American Osteopathic Association

Advancing the distinctive philosophy and practice of osteopathic medicine

Healthy Tips for Combating Childhood Obesity

Mother and son buying fresh fruitRaising healthy children in today’s supersized and super busy world can be quite the challenge. From huge restaurant portions to disappearing gym classes, packed schedules to video games and social media, quick and easy has become the norm for many families. But recent studies report that an alarming 5% of U.S. children and teens are severely obese, putting them at risk for serious health problems like Type 2 diabetes, asthma, high blood pressure, and high cholesterol. Fortunately, there are many things parents can do to prevent their children from facing these health problems. Stanley E. Grogg, DO, an osteopathic pediatrician from Tulsa, Okla. has five easy tips for healthy parenting.

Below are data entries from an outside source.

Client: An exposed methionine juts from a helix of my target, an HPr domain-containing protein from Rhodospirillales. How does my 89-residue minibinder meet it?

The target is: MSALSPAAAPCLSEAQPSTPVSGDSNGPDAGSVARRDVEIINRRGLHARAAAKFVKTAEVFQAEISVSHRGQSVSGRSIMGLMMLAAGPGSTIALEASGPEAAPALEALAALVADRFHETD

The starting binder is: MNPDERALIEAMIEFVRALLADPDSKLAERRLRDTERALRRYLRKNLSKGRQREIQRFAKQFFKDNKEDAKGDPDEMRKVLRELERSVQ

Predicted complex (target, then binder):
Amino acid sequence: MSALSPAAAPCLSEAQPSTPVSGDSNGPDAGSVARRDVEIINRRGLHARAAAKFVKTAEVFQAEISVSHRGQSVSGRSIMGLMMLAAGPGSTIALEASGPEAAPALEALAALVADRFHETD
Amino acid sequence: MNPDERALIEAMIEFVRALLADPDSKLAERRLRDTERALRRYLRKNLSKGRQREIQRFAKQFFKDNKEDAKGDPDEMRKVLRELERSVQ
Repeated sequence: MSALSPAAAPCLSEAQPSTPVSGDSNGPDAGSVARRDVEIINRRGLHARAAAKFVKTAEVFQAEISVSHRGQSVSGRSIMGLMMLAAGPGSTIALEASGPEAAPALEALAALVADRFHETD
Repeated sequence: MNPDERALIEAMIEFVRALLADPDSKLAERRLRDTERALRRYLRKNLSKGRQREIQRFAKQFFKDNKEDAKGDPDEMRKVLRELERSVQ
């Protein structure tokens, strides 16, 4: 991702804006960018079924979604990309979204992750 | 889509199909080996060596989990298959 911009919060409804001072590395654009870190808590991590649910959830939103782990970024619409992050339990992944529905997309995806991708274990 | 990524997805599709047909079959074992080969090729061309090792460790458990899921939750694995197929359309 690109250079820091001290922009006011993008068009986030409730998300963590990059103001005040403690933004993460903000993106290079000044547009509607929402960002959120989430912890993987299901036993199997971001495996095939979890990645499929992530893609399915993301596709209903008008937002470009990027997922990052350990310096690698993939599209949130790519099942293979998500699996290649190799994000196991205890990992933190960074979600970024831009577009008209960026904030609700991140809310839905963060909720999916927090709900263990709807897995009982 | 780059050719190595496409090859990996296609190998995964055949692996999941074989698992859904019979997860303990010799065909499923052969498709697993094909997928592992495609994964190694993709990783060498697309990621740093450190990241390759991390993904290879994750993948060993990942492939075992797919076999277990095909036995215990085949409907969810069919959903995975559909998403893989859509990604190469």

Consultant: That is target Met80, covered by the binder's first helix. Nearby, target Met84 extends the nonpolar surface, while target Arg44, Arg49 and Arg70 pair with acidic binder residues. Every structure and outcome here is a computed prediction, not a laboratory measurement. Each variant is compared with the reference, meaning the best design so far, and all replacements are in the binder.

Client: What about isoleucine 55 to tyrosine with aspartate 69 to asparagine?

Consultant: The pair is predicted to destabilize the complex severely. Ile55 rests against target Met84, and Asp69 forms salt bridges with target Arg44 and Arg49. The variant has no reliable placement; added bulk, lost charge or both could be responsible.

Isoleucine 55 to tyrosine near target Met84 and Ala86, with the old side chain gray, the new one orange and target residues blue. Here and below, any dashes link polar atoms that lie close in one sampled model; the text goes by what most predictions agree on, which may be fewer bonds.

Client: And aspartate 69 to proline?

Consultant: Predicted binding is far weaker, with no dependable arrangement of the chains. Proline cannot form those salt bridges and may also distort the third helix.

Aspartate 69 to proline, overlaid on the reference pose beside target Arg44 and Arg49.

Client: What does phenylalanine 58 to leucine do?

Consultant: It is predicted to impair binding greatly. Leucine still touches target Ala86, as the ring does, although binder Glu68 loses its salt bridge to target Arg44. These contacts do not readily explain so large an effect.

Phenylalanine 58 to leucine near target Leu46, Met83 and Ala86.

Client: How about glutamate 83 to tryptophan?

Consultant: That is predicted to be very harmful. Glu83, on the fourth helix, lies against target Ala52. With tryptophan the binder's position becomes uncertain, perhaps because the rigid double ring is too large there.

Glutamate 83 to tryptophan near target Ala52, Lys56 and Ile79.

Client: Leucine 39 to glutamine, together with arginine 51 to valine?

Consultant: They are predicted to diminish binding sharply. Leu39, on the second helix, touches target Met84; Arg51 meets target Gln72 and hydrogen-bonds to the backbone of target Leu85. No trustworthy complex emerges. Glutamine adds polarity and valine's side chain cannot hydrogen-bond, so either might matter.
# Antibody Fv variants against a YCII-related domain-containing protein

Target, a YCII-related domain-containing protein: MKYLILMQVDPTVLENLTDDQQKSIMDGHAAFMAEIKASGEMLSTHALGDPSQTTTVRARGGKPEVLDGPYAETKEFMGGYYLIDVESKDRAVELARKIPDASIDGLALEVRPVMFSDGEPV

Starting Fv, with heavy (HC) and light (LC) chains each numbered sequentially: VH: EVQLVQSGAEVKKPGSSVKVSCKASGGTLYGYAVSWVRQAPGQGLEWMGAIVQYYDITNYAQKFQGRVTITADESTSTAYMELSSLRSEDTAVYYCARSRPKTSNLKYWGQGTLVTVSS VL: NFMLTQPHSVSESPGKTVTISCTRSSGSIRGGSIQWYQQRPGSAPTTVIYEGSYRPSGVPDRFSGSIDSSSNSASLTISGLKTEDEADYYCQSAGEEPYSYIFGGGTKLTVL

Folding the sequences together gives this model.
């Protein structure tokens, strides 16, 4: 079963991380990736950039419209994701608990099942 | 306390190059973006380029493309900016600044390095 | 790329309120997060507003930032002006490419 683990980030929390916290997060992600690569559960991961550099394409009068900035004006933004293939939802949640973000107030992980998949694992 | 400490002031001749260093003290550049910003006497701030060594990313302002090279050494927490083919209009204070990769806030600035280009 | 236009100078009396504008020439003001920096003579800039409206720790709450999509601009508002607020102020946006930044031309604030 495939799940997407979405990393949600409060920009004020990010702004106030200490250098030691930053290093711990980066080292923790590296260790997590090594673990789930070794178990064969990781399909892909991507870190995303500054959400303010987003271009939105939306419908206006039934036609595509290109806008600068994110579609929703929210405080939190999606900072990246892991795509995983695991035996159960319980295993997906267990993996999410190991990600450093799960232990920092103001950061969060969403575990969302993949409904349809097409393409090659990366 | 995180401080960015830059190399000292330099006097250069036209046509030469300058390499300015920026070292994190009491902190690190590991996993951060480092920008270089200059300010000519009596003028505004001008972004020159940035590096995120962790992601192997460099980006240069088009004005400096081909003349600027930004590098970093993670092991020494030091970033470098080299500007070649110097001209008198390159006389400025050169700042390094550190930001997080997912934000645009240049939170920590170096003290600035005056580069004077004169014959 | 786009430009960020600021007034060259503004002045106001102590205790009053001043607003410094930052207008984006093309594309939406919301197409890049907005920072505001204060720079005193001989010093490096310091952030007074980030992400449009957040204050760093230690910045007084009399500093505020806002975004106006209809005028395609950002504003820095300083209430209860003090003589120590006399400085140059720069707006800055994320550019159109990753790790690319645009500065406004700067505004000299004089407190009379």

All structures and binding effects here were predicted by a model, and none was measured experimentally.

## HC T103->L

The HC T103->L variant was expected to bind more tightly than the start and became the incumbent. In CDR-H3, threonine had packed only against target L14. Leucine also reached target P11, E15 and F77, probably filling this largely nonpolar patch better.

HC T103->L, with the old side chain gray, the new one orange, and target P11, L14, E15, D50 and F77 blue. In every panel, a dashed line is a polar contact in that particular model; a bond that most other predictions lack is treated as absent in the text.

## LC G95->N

Tip #1: Approach Healthy Eating the Right Way

“How you discuss a child’s eating habits can make a huge difference in helping them make the right decisions,” says Dr. Grogg. When talking about nutrition, explain that healthy foods make their mind and body strong. “Kids tend to respond to that competitive edge. So whenever the opportunity arises, talk to them about the choices they can make to choose healthy foods; during grocery shopping, making dinner and at restaurants,” he says. And when you’re shopping for food, let them choose the healthy foods they like for meals. “The key is to give children some ownership over healthy meal decisions, which will make them more likely to make those same decisions in the future,” says Dr. Grogg.

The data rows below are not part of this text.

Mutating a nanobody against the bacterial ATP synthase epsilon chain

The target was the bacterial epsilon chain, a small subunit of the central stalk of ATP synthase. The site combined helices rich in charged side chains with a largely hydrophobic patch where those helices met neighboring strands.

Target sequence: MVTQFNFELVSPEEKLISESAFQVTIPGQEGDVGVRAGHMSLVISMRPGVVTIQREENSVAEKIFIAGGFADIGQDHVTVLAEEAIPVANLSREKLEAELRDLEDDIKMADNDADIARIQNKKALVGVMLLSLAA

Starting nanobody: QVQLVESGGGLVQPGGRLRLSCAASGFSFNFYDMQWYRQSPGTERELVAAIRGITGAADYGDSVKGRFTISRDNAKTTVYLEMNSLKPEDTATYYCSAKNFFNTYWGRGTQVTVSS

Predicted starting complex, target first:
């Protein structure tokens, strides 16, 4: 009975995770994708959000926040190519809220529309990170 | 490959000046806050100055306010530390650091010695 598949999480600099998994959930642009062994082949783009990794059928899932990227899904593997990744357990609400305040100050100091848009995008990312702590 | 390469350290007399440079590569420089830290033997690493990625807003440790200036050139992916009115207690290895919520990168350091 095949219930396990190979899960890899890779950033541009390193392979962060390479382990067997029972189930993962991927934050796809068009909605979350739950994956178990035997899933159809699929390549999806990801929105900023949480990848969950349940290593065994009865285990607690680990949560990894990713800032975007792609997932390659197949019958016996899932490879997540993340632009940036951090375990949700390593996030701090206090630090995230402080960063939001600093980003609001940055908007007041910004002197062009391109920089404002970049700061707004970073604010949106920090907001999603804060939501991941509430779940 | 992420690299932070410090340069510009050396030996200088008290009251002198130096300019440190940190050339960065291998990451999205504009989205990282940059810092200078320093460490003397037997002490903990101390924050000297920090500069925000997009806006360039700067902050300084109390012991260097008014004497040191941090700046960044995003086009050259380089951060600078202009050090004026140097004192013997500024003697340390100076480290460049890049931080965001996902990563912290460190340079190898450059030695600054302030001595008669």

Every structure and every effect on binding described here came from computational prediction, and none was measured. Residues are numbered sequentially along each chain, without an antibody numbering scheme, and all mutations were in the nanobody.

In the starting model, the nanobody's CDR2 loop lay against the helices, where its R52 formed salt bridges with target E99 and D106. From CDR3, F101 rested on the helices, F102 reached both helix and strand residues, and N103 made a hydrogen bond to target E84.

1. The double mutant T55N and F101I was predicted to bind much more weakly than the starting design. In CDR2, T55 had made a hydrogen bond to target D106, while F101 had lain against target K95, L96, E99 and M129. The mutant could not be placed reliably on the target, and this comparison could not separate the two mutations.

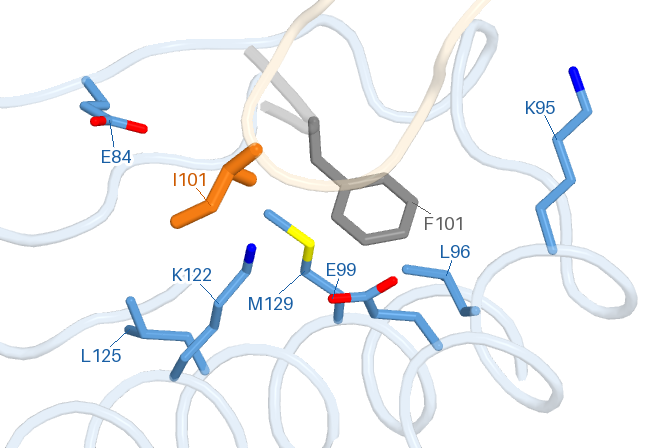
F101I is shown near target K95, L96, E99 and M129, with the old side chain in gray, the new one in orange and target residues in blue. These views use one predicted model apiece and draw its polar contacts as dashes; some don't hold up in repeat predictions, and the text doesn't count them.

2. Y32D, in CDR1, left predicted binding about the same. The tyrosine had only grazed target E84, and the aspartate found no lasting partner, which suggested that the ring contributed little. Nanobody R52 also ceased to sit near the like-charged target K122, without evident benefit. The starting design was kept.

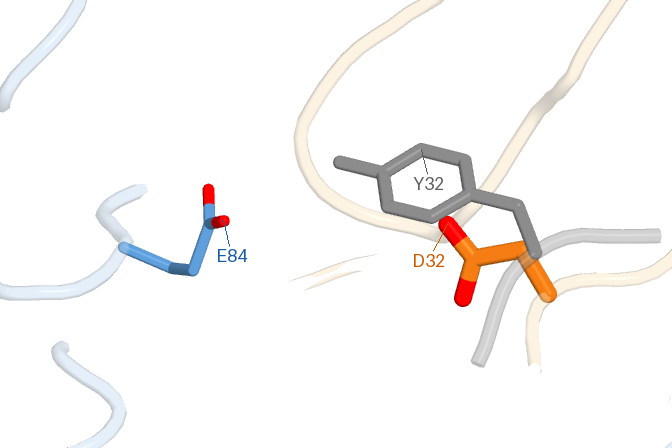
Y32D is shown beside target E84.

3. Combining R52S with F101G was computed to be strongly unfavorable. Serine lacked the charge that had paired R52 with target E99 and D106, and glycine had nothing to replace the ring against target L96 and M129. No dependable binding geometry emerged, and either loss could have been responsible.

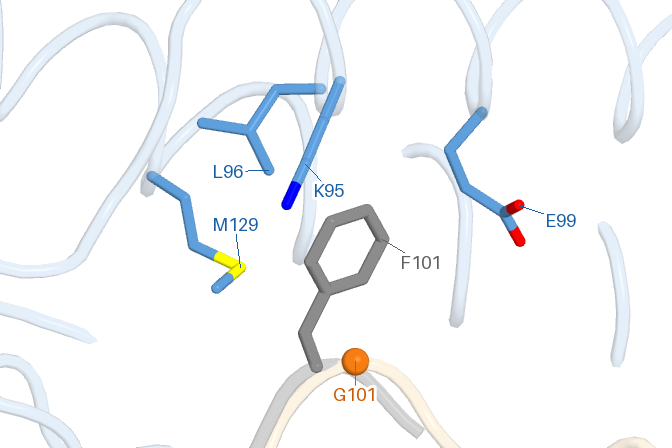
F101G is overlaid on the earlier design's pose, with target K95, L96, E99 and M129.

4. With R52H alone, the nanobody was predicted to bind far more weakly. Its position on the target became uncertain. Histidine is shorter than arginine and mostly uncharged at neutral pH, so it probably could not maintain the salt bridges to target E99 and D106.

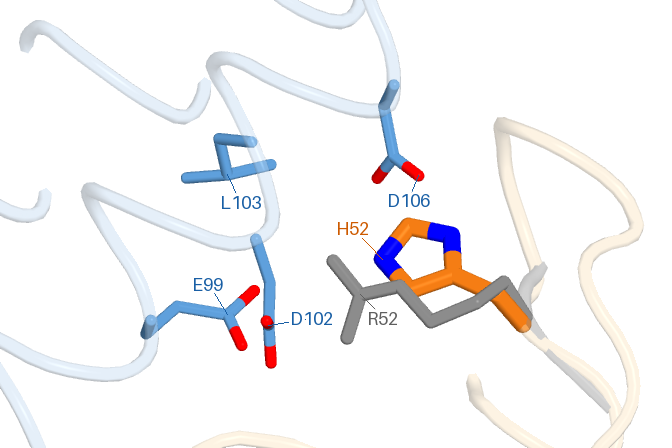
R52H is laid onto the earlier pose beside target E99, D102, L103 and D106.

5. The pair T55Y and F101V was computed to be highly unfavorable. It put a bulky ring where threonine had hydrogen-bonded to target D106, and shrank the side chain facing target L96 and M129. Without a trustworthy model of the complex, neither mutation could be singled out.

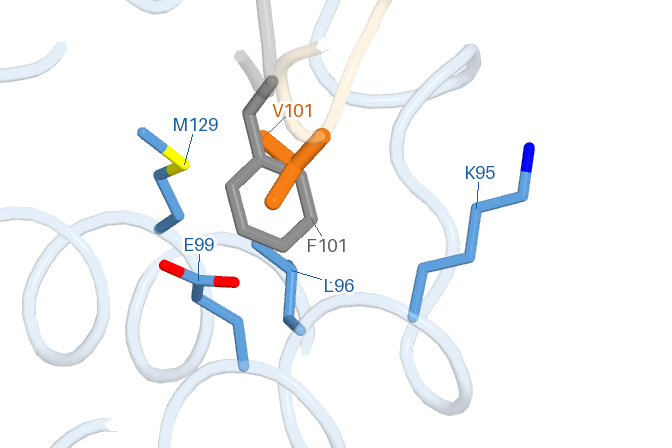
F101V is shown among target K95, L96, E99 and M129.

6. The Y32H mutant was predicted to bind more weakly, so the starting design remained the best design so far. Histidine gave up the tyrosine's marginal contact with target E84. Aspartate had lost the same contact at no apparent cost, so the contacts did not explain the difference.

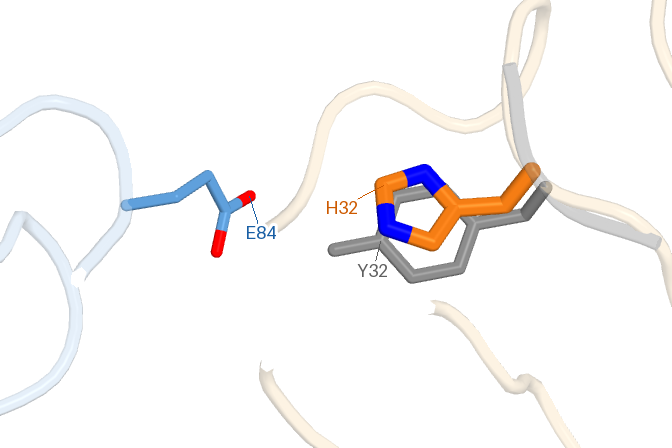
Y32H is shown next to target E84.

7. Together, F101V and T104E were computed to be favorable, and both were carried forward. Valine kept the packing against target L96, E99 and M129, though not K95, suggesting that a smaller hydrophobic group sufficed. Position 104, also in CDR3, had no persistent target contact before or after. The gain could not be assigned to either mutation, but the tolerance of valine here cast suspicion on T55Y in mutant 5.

Tip #2: Stay on Track with Healthy Snacks

It’s not just about healthy meals at breakfast, lunch and dinner. “What parents have available for snacking on in between meals is just as important,” says Dr. Grogg. Parents should try to focus snacks on maximum nutrition from fruits, low-sugar cereals, low-fat dairy products, vegetables, grains, and lean, unprocessed meats. Dr. Grogg recommends keeping plastic containers of cut-up fruit and veggies on a low shelf in the fridge so kids can easily see them. Other healthy snacks under 100 calories include:

  • Apple wedges with whole-grain crackers
  • 1 tablespoon almond butter spread on celery
  • Low-fat string cheese
  • Frozen bananas, cherries or grapes to substitute sugary desserts

“Treats are fine in moderation, but limiting high-fat, high-sugar, or salty snacks is best,” Dr. Grogg adds.

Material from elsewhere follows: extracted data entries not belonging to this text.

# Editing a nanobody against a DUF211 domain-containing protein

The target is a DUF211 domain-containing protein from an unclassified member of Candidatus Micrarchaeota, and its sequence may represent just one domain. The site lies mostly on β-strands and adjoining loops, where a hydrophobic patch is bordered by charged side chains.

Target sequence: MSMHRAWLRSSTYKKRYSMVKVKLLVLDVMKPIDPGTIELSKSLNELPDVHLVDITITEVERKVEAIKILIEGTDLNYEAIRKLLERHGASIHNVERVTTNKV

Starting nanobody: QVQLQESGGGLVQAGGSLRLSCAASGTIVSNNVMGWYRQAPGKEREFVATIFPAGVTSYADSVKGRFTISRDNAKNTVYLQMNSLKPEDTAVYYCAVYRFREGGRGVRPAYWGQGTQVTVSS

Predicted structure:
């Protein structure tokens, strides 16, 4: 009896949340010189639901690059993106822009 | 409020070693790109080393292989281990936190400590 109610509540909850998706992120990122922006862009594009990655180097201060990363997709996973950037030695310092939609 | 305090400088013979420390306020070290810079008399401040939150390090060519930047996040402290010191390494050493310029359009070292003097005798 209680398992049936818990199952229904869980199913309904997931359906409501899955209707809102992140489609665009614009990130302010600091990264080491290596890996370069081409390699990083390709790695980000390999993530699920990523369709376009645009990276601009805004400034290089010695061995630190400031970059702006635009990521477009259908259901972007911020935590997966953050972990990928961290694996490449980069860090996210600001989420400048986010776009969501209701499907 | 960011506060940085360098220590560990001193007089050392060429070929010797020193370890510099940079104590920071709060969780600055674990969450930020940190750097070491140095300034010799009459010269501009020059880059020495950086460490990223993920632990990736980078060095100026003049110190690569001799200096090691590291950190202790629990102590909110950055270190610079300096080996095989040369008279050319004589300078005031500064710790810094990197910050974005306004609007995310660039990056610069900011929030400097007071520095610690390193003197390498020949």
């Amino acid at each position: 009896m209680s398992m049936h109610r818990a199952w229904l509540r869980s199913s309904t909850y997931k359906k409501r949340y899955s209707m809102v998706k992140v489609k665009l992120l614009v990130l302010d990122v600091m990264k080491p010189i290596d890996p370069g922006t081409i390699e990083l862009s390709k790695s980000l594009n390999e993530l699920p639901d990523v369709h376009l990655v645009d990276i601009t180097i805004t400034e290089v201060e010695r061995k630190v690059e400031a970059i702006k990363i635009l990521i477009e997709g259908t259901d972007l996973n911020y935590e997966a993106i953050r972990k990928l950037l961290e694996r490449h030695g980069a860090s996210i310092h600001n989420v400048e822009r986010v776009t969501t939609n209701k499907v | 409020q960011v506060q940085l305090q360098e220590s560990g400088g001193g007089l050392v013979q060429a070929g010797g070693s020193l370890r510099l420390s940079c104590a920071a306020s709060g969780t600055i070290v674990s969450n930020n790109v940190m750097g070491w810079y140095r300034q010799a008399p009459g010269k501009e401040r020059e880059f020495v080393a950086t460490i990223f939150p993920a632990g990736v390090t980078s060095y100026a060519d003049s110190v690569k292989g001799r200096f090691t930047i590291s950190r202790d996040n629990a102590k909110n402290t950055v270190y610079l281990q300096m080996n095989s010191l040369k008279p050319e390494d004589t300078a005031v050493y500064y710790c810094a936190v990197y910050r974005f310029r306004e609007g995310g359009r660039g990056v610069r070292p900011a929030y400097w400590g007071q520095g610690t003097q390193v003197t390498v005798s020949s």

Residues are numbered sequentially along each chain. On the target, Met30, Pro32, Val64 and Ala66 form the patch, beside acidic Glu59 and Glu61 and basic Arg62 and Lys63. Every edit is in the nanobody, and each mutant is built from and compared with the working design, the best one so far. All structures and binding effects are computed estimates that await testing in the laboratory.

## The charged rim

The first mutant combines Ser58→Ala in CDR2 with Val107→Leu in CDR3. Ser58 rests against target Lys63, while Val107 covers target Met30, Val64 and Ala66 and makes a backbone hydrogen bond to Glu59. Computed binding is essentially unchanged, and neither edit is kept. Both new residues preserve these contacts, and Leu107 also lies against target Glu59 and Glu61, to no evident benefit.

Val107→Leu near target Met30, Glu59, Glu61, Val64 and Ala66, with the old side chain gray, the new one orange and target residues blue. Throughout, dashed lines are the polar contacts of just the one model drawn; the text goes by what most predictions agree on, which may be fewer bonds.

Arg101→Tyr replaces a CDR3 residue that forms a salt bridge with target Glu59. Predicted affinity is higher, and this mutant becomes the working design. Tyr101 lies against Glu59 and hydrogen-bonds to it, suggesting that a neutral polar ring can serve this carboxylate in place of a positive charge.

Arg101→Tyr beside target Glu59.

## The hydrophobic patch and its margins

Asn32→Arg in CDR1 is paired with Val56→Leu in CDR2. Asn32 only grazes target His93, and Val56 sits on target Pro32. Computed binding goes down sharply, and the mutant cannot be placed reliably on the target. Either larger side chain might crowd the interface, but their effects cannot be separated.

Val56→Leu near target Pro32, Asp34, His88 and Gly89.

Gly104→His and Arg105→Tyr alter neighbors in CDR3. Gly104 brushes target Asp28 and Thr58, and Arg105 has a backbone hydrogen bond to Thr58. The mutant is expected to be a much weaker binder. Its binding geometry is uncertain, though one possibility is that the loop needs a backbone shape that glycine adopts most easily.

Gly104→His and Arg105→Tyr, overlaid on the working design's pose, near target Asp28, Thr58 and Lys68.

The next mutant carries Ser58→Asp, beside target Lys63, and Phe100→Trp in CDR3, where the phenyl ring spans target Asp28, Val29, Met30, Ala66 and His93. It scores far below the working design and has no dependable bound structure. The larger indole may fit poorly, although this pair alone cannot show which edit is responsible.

Tip #3: Get the Whole Family Moving

“Children and teens need 60 minutes of moderate-intensity physical activity most days of the week and every day if possible,” says Dr. Grogg. “Physical activity strengthens bones, decreases blood pressure, reduces stress and anxiety, and increases confidence and self-esteem.” To integrate more movement into your family routine, Dr. Grogg recommends scheduling family physical activity time on a regular basis, like hikes, bike rides and active games. Grab some pedometers and see who can reach 10,000 steps first by the end of the day or plan a day for everyone in the house to do yard work together. If you set exercise goals for the family, Dr. Grogg recommends that you keep them modest at first so children don’t see exercise as punishment.

Tip #4: Rethink that Drink

“Kids who drink soda, energy and fruit drinks take in more empty calories than those who don’t, as well as sodium, tooth-decaying sugar and other additives,” says Dr. Grogg. He advises limiting sugary drinks to significantly reduce the number of calories consumed. Even 100% fruit juices contain a lot of calories.

Tip #5: Limit the Tech Time

“All that inactive time spent texting and playing video games is a huge risk factor for obesity,” says Dr. Grogg. Encourage your children to find fun activities to do with family, pets, friends, or on their own that involve more physical activity and less screen time. You’ll also help them avoid mindless snacking. He advises no more than one or two hours per day of screen time, which includes the internet and video games.

Empower Your Kids

According to Dr. Grogg, the best way to fight childhood obesity and weight problems is to get the whole family on board. Making better food choices and being more active will benefit everyone. “With thoughtful planning, support, encouragement, and positive role modeling, parents can play the most significant role in ensuring their children’s health,” Dr. Grogg concludes.